- Born: 4 January 1988 (age 37) Espoo, Finland
- Mixed doubles partner: Aku Kauste

Curling career
- Member Association: Finland
- World Championship appearances: 3 (2015, 2016, 2019)
- World Mixed Doubles Championship appearances: 4 (2016, 2017, 2018, 2021)
- European Championship appearances: 8 (2009, 2011, 2012, 2013, 2014, 2015, 2017, 2018)
- Olympic appearances: 1 (2018)

Medal record
Curling
Representing Finland
European Curling Championships
| Bronze medal – third place | 2015 Esbjerg |  |
European Mixed Curling Championship
| Bronze medal – third place | 2012 Erzerum |  |

= Oona Kauste =

Finnish curler (born 1988)

Oona Kauste (born 4 January 1988, in Espoo) is a Finnish curler from Helsinki. She is currently the skip of the Finnish National Women's team.

==Career==
===Women's===
Kauste has represented Finland in seven European Curling Championships. She was an alternate at her first European Championships in 2009. The team, skipped by Ellen Vogt placed 8th. She played second and as a skip at the 2011 European Curling Championships, placing 12th. She returned the following year playing third for Anne Malmi, placing 10th. She returned to the Euros at the 2013 European Curling Championships playing second for Puustinen. The team finished in 11th place, winning the B Division, and promoting Finland to the A Division of the 2014 European Curling Championships. There, the team finished with a 5–4 record, and a 6th-place finish. This qualified Finland for the 2015 World Women's Curling Championship. At the 2015 Worlds, the team finished with a 2–9 record, in 11th place.

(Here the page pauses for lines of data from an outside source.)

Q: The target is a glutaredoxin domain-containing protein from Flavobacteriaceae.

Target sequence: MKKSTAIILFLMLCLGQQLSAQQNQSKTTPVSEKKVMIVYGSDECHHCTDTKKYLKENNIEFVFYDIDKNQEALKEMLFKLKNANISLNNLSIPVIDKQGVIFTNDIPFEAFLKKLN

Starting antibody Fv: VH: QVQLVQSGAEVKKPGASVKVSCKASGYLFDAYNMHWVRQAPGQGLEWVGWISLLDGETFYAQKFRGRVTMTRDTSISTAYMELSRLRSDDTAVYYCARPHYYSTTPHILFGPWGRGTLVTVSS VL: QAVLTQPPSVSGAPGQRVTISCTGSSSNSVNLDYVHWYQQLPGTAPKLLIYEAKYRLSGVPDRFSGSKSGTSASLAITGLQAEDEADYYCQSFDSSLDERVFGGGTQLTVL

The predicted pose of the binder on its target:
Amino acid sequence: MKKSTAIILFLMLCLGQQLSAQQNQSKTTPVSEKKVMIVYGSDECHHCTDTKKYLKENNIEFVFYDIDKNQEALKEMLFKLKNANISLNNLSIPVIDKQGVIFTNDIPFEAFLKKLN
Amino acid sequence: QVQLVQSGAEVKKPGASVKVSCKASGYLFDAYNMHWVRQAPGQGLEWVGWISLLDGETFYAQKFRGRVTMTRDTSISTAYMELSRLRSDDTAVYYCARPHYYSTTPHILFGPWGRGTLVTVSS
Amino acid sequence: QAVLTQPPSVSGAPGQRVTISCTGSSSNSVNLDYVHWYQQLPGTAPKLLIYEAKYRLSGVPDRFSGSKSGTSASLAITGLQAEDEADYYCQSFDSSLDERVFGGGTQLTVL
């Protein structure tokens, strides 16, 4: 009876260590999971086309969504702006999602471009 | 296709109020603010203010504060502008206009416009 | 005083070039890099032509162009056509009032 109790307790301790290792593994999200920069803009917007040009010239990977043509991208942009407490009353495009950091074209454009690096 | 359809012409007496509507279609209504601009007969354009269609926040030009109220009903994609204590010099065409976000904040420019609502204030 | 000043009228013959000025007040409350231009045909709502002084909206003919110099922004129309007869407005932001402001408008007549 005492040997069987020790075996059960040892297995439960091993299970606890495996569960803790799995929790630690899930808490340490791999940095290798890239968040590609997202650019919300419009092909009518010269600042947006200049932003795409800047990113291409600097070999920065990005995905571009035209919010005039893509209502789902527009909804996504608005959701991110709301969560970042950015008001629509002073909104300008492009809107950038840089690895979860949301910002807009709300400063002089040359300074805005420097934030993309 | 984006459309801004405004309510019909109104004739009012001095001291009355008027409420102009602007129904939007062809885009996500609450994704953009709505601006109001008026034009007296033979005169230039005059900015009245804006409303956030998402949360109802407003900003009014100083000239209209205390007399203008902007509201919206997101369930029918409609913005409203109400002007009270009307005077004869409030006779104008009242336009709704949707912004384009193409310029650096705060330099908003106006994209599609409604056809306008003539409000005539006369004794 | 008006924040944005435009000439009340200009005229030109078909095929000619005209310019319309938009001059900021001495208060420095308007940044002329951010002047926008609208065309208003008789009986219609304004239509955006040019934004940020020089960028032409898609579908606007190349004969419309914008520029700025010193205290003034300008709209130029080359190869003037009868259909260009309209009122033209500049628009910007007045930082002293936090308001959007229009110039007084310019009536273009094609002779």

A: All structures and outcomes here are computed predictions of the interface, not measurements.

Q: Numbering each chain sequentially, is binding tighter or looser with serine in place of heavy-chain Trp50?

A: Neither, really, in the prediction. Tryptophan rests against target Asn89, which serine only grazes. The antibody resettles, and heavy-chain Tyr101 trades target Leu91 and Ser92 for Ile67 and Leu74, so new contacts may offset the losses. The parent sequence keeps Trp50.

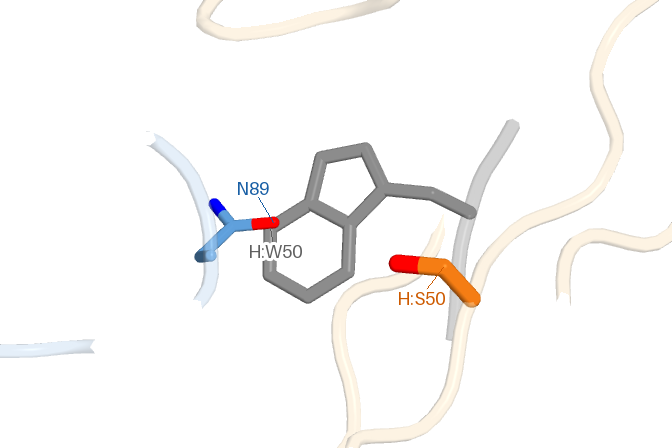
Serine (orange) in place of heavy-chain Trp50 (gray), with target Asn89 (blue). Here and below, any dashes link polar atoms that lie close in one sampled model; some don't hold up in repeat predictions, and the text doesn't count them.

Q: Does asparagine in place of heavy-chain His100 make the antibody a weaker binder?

Kauste took over as skip of the Finnish team in 2015, leading her team at the 2015 European Curling Championships. There, the rink finished with a 6-3 round robin record, in a tie for third place. In the semifinals, she lost to Scotland's Eve Muirhead, but rebounded to win the bronze medal against Denmark's Lene Nielsen. This qualified the team to play at the 2016 World Women's Curling Championship. They were less successful there, finishing with a 1–10 record, in 11th place.

Kauste skipped Finland at the 2018 Winter Olympics qualification event, but lost all six matches, failing to qualify her women's team for the Olympics.

Kauste has won six Finnish Women's Curling Championships, winning in 2011 with Tiina Kölhi in 2012 as skip, 2013 with Anne Malmi, in 2014 and 2015 with Sanna Puustinen and in 2017 as a skip.

===Mixed doubles===
Kauste and partner Tomi Rantamäki represented Finland at both the 2016 and 2017 World Mixed Doubles Curling Championship. In 2016, the pair won their group with a 6–0 record, and made it to the quarterfinals where they lost to Russia. They would eventually finish in 7th place. In 2017, they finished 5–2 in pool play, and again lost in the quarter-finals, this time to the Czechs. They would again finish 7th. Their pair of seventh-place finishes would qualify the team to represent Finland in the 2018 Winter Olympics. There, they won just one game, and finished in last place.

Kauste also played at the 2012 European Mixed Curling Championship, playing lead for the Finnish team, skipped by her brother, Aku. There, she won a bronze medal.

==Personal life==
Kauste works as a hairdresser and makeup artist, and owns her own salon. She attended the International Maker Academy and the Omnia Vocational College.